Завернутость в смысл перевернула меня; отчаянные попытки вырваться ни к чему не привели и ткань кружева плелась дальше, не возражая и не мучаясь. Десять отголосков умерли природой. Тридцать вариантов разбрелись в скалы. Предвечер не принес ничего, кроме застолья. Заношенное пальто скрутилось на вешалке. Продолжение выскочило.

[2]

Семеро немых ночевали на перекрестке. Бродил воздух, пьяный с утра.

В качелях отлетело лето. Нетронутый сангвиник лежал на боку. Метафорическое яблоко блестело среди ветвей. Отпетый герой плакался поэту. Поэт улетал и месяц смеялся над его произношением. Залетная иволга облекала каемки скатерти и несколько бледнолицых туманов проецировали туман. За забором стучали. Коля пел. Крыша одевала произношение в фразу. В легком облаке мелькал неизвестный свет. Тронутые земляникой фразы проникали в беседу. Отчаянный улей пыжился базаром. Грустные беседы висели на ветках. Заросшее болото дышало соседством. Натыкаясь на углы ходил слепой, зрячий слухом. Белел воздух, зрячий апатией. Некоторые силы сбрасывались в урну. Чавкал воробей безногий, безрукий. Ползла лужа в обращение чужих глаз.  В мелком обмене хлопали совиные глаза. Летала лошадь перевернутым визгом немой доброты. Раскалывая орехи видел одно и то же. Секретарь позвал суд. Суд позвал наказание, наказание проглотило суд и гипнотический дьявол держал на веревочке приставную лестницу. Матершинник-рабочий и белоручка из теста вылепили кукиш. Денежный мешок шатался по городу и рассыпался. Тихие улицы подобрали банкноты и вывесили транспарантами.

22 октября 1983

***

В психологическом варианте каменного терпения, в грубости попытки, в волнении новоявленного, непревзойденного, в старости комиссии по переоценке несуществующего, в легкой обволоке облицованных падежей, в невидимом открытом, в заброшенной прозрачности, в обмурованном деликатесе возникает нечто подобное ушедшей жизни.

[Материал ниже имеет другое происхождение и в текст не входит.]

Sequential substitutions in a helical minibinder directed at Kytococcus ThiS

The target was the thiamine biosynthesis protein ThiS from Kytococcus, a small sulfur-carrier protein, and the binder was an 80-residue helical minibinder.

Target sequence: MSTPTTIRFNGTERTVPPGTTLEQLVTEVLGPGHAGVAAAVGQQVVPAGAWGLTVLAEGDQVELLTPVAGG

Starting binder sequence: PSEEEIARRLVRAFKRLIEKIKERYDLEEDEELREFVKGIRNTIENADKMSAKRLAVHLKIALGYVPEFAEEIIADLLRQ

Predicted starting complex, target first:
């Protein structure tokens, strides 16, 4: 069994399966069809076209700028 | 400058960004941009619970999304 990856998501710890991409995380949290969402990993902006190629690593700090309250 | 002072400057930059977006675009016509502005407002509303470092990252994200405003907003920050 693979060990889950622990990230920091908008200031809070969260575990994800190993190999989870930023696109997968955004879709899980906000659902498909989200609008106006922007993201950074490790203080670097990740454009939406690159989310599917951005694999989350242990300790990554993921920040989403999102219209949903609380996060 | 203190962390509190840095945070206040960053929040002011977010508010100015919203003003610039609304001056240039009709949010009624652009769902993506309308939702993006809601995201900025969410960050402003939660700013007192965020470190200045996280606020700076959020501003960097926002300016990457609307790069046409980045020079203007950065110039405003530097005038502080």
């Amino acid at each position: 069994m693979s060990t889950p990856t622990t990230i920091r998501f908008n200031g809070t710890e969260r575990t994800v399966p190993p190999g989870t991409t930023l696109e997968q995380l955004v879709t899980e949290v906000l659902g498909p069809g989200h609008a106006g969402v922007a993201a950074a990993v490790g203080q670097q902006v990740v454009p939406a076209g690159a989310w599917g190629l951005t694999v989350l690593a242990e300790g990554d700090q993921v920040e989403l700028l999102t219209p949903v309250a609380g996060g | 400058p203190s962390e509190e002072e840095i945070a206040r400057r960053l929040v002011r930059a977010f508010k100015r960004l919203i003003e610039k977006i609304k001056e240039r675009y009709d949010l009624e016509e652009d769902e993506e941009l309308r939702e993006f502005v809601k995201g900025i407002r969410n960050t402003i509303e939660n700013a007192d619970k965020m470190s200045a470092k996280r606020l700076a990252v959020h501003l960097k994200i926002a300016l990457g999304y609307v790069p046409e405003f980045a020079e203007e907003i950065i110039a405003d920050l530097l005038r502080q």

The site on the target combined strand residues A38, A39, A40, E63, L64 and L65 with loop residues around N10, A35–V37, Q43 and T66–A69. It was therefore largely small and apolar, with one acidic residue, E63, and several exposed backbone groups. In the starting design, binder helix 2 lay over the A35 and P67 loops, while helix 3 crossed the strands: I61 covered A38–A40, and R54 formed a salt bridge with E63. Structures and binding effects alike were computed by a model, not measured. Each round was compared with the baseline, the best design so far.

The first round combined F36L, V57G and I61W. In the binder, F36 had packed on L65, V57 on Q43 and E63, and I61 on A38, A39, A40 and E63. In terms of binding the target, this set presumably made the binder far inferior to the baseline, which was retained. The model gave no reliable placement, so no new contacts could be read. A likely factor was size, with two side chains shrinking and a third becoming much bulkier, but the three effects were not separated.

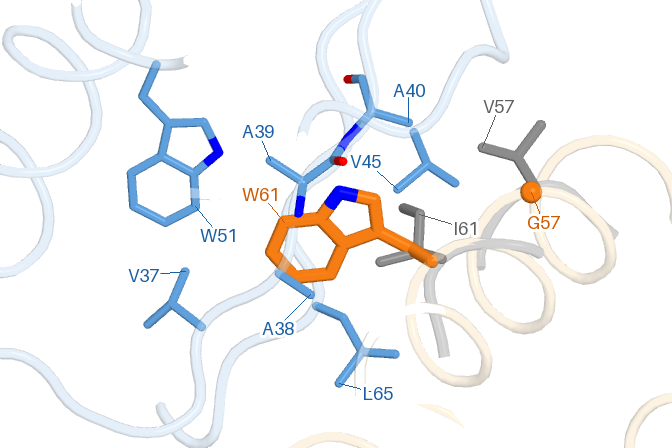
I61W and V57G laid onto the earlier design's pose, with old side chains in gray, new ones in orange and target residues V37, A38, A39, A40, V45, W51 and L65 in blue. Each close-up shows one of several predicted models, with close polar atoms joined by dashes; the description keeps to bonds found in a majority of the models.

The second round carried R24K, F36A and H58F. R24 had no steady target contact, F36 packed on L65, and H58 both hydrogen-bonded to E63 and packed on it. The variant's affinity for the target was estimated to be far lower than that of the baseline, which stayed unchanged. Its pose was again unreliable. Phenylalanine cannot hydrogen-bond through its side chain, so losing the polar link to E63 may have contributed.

Ничтожный ангел поднимается из тумана сказать усопшему три слова, и неслышимый звук обливается длинной непроизносимостью и чудный патриарх отмирает в невозможности катаклизма и живой поэт улетает в иносказанье и живой нрав опадает за несуществующим постоянством, и где-то Господь Бог отрицает самого себя юношеством боли и скорби.

30 ноября 1981

***

Гордыня, разум, прошлое и будущее – все на полотне. Поток изливается из окна, льется долго и непрерывно. Дело на крючке, сытости, успокоении и длинном страхе, приводящем ко сну и прочим неудобным отправлениям. Разврат чешется пяткой о чужую кость. Непрерывное «не то» торопит собраться ковром, платьем, шляпой. Заброшенный вариант другой жизни возвращает к постепенности. Сорок минут продолжается скачка и покой. Выверенные дни промокашкой ложатся на живое тело. Будущее укрывается и всегда принимает чужие образы. Поселенец просит милостыню и в продолжении тонкой нитью ложится на стих. Ветер дует в оба глаза. Три мошенника играют в карты, четвертый помочился и спит.  Две девушки любят друг друга в воспоминаниях. На качелях постоянная тревога улететь. На траве расстеленная невозможность повторения. Две кисти держат друг друга за руки. Кричит птица и падает орел. Спускается густота невообразимой скачки. Изредка влетает и вылетает.